De juillet 1995 à juin 1997, ce mécanisme de surveillance a donné lieu à 4.133 interventions des services des douanes, soit deux fois plus que durant les sept années de fonctionnement du précédent règlement. Ces opérations ont été essentiellement accomplies en Allemagne, en France, au Royaume-Uni et en Espagne pour des produits en provenance de Pologne, de Thaïlande, de Turquie et des Etats-Unis (103( * )) .

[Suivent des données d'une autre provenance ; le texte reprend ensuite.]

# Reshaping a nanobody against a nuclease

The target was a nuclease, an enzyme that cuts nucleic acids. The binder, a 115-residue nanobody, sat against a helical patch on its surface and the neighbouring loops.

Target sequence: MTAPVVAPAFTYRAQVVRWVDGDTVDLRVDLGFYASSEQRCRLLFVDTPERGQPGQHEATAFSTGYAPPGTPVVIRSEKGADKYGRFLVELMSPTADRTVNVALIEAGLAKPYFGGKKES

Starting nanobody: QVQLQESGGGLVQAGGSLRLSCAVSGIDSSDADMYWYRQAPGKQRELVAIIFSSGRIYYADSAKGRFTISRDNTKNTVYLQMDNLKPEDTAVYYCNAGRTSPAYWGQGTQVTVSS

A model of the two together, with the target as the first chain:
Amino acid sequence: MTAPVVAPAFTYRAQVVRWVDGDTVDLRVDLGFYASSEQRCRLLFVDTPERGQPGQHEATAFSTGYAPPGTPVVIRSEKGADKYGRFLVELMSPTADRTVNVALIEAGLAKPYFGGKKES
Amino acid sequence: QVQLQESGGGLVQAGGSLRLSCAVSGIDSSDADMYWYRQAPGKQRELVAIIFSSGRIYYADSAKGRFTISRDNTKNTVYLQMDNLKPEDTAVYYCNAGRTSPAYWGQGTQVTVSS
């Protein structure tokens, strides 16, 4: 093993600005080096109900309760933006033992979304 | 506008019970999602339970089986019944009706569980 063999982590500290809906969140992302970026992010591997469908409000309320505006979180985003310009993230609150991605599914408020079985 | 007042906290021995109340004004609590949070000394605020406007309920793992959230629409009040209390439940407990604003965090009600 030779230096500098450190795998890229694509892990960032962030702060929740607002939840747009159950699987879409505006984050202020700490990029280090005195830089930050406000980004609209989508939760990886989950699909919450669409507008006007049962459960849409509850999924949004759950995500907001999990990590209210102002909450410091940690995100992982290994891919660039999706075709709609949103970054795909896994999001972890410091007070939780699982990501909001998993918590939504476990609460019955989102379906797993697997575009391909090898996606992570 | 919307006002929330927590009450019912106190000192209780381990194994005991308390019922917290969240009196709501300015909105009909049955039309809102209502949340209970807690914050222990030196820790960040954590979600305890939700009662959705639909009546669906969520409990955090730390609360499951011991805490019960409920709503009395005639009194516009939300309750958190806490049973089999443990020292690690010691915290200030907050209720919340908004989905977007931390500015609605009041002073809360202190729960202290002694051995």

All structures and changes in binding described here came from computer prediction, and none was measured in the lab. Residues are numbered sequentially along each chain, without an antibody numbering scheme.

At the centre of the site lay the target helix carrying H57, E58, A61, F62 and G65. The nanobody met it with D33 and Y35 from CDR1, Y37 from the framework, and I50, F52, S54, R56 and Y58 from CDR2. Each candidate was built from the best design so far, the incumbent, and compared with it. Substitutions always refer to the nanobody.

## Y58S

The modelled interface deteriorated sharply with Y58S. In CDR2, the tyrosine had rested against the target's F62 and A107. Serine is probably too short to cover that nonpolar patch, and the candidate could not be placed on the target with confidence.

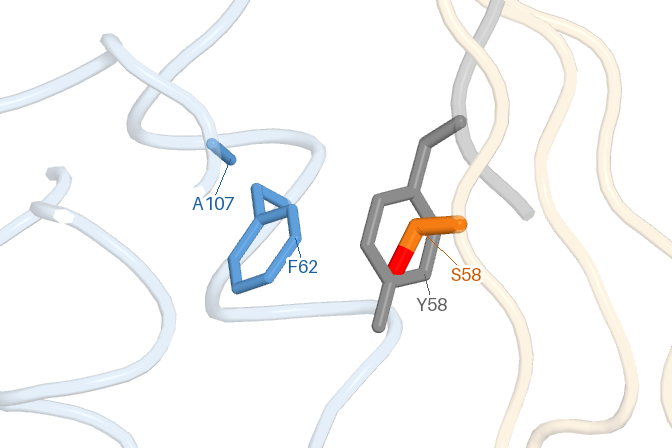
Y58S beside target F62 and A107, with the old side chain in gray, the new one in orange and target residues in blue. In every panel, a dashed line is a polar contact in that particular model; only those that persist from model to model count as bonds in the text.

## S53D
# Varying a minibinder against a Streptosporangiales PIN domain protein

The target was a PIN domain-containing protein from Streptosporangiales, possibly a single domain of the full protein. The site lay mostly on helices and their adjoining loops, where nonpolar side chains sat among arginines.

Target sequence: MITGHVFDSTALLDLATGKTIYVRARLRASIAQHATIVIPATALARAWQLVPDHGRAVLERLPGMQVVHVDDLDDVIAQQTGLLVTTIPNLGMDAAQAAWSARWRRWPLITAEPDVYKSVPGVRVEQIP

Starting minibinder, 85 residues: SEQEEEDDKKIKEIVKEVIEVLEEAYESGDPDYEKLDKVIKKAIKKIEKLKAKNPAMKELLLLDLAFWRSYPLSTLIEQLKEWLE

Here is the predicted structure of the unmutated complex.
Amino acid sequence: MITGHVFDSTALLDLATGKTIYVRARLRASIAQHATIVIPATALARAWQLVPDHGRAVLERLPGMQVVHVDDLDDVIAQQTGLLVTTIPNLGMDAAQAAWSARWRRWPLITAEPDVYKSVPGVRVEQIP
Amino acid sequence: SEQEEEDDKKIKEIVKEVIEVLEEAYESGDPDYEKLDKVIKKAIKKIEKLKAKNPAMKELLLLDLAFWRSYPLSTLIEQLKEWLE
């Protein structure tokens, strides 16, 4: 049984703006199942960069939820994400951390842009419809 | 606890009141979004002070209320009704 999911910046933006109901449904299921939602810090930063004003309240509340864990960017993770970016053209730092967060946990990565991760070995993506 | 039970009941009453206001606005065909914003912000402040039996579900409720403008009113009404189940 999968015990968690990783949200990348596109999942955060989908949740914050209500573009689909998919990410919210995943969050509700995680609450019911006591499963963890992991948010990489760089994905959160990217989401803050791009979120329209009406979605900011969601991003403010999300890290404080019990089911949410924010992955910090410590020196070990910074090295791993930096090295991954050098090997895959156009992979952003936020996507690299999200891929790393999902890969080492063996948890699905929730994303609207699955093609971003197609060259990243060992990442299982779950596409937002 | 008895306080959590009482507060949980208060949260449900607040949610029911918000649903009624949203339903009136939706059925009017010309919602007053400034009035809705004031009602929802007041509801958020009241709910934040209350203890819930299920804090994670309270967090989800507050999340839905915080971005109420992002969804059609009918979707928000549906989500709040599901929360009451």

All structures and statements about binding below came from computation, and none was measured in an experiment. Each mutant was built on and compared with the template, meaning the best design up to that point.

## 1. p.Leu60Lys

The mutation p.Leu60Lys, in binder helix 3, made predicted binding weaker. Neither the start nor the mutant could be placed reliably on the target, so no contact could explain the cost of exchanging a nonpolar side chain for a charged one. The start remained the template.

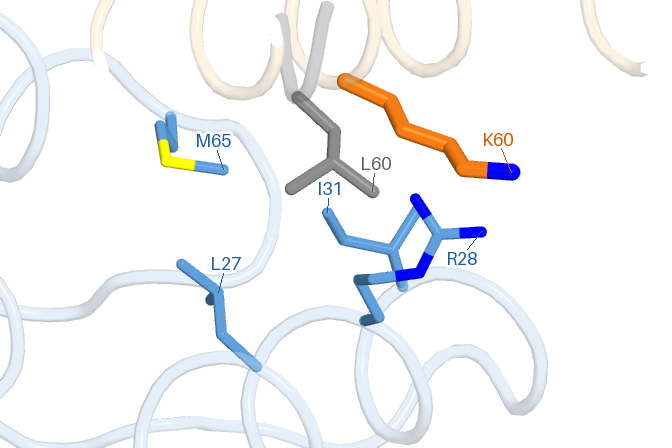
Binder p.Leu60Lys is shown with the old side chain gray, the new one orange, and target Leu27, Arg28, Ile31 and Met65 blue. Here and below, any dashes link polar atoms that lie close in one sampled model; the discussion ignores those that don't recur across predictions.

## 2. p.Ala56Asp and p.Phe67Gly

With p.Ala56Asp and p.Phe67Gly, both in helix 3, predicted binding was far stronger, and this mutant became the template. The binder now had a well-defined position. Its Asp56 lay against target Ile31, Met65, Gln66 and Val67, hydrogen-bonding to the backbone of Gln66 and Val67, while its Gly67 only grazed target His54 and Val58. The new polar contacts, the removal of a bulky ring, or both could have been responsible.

Si ces résultats sont encourageants, le dispositif de protection n'est toutefois pas totalement satisfaisant ( 104( * ) ) : il ne couvre pas, par exemple, les brevets d'invention de produits et les certificats complémentaires de protection des médicaments et des produits phytopharmaceutiques, et il ne s'applique pas à la " marque communautaire ", pourtant opérationnelle depuis le 1 er avril 1996, ce qui permettrait pourtant aux titulaires, par une demande unique, de bénéficier d'une protection douanière valable dans plusieurs Etats membres. Il serait également utile d'organiser, à terme rapproché, un dispositif de brevet européen.

De surcroît, le problème majeur dépasse ce cadre européen : il concerne, bien au-delà, la définition d'une véritable réglementation au niveau mondial. Si certaines bases existent au niveau de l'OMC, le dispositif est encore trop imparfait et imparfaitement respecté pour constituer une solide protection contre la contrefaçon.

Enfin, à l'inverse, l'instrument douanier ne s'applique qu'aux échanges avec les pays tiers et ne permet pas d'appréhender les marchandises pirates fabriquées à l'intérieur de la Communauté ou circulant entre les différents Etats membres.